论文部分内容阅读
为了研究几种特殊弹性参数对动力总成-悬置系统固有振动特性的影响,分别建立了考虑悬置元件的角变形刚度和发动机前端驱动风扇的传动带弹性约束作用的动力总成-悬置系统的振动分析模型。以几种常见车型为例计算了考虑悬置元件角变形刚度前、后动力总成-悬置系统的固有振动特性,同时计算了系统的各阶固有振动频率关于传动带的等效刚度和安装角度参数的变化历程。结果表明:在考虑角变形刚度前、后,动力总成-悬置系统固有振动特性的变化很小;当传动带的刚度逐渐增大时,系统的最高阶振动模态(以侧倾振动为主)频率显著提高;传动带安装角度的增加使第2至6阶固有振动频率产生较大变化。因此,在动力总成-悬置系统固有振动特性的计算过程中一般可以忽略悬置元件角变形刚度影响;而传动带的弹性约束作用则可能显著影响系统的固有振动特性,在建模和计算的过程中应予以重点关注。
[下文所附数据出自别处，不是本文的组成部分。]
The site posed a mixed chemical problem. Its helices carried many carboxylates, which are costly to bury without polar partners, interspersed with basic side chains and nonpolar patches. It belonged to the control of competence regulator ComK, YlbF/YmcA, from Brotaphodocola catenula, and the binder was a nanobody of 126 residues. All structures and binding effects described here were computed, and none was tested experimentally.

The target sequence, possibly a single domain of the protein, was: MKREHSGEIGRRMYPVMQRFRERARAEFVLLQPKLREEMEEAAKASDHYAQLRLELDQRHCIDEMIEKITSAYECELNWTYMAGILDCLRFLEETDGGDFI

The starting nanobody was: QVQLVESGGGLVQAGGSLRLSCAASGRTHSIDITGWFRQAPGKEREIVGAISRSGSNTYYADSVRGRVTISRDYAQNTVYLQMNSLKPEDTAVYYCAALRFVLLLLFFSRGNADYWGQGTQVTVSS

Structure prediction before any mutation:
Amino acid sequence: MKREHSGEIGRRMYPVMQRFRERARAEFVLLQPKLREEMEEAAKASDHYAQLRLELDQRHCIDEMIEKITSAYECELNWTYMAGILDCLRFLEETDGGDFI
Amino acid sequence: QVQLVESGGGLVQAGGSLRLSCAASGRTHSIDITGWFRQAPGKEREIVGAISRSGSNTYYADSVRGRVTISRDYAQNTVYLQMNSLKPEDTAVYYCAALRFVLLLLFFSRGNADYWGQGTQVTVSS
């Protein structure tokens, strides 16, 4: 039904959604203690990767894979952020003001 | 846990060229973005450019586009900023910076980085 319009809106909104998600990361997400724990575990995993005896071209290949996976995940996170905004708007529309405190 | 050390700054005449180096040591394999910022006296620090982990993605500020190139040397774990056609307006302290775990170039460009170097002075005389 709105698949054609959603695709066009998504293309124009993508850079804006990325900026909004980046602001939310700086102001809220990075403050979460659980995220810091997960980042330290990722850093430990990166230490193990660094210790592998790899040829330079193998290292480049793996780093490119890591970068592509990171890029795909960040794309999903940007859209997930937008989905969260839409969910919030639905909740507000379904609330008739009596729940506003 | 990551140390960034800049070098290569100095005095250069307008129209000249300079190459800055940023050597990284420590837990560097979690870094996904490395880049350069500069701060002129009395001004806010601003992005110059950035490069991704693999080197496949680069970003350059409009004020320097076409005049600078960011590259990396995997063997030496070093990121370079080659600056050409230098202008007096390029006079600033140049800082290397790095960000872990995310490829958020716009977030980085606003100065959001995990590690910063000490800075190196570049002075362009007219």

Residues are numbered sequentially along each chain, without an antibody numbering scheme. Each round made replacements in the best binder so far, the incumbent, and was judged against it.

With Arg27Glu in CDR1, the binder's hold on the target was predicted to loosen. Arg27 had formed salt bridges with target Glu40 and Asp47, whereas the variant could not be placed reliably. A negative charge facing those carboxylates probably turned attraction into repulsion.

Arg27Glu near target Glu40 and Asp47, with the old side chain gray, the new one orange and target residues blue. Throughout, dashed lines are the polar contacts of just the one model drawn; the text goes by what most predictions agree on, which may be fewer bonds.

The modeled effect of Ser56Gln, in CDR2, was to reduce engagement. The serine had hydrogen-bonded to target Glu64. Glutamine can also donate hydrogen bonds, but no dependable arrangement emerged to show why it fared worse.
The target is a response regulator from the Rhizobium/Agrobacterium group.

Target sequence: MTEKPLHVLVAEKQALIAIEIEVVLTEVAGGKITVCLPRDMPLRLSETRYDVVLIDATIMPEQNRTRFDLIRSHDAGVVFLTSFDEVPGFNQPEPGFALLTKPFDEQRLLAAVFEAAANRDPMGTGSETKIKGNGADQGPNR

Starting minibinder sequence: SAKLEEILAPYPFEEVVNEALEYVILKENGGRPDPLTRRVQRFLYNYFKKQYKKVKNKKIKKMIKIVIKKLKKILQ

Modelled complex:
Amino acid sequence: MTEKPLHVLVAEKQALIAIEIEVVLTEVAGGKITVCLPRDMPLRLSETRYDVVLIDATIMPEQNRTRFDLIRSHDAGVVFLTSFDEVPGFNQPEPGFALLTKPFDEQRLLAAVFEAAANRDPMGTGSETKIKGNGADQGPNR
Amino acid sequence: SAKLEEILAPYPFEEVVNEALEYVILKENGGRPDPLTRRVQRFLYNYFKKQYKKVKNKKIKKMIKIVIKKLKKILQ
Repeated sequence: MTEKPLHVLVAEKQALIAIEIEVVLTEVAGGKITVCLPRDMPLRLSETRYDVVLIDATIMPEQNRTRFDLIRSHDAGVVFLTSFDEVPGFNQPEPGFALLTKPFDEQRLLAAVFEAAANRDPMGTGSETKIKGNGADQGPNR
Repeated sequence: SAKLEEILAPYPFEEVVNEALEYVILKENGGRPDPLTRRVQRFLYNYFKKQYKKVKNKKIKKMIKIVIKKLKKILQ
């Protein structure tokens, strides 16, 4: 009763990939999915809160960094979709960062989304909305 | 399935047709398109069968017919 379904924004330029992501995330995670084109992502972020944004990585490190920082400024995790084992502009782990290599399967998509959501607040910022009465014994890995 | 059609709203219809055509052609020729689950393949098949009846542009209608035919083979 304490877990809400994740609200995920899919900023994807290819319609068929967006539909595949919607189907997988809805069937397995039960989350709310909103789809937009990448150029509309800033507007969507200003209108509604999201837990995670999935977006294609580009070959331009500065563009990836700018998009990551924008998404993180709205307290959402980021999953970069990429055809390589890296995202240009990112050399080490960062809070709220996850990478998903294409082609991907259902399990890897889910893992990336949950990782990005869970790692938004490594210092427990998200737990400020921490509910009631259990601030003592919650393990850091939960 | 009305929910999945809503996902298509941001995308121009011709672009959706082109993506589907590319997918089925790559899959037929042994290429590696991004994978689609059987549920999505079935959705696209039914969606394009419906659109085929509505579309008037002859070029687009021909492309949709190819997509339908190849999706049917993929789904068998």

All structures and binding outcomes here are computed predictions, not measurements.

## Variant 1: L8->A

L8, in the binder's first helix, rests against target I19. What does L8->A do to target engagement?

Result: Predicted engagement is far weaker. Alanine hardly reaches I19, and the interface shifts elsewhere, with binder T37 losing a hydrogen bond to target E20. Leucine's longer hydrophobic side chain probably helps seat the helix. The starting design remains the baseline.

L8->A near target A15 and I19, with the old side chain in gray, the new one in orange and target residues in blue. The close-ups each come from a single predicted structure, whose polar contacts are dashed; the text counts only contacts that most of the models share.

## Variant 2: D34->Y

In order to study the influence of several special elastic parameters on the inherent vibration characteristics of the powertrain-suspension system, a powertrain-suspension system is established respectively considering the angular deformation stiffness of the suspension components and the elastic restraint of the transmission belt driven by the front end of the engine Vibration Analysis Model. Taking several common vehicle models as an example, the inherent vibration characteristics of the powertrain-suspension system before and after considering the angular deformation stiffness of the suspension components are calculated. The equivalent stiffness and installation angle of the natural frequency of each stage of the system are calculated. Changes in the parameters of the process. The results show that the change of natural vibration characteristics of the powertrain-suspension system is small before and after considering the angular deformation stiffness. When the stiffness of the transmission belt gradually increases, the highest vibration mode of the system ) Frequency significantly increased; belt installation angle increases so that the natural frequency of 2 to 6 major changes. Therefore, the influence of the angular stiffness of the suspension element can be neglected in the calculation of the natural vibration characteristics of the powertrain-suspension system. However, the elastic restraint of the transmission belt may significantly affect the inherent vibration characteristics of the system. In modeling and calculation The process should be the focus of attention.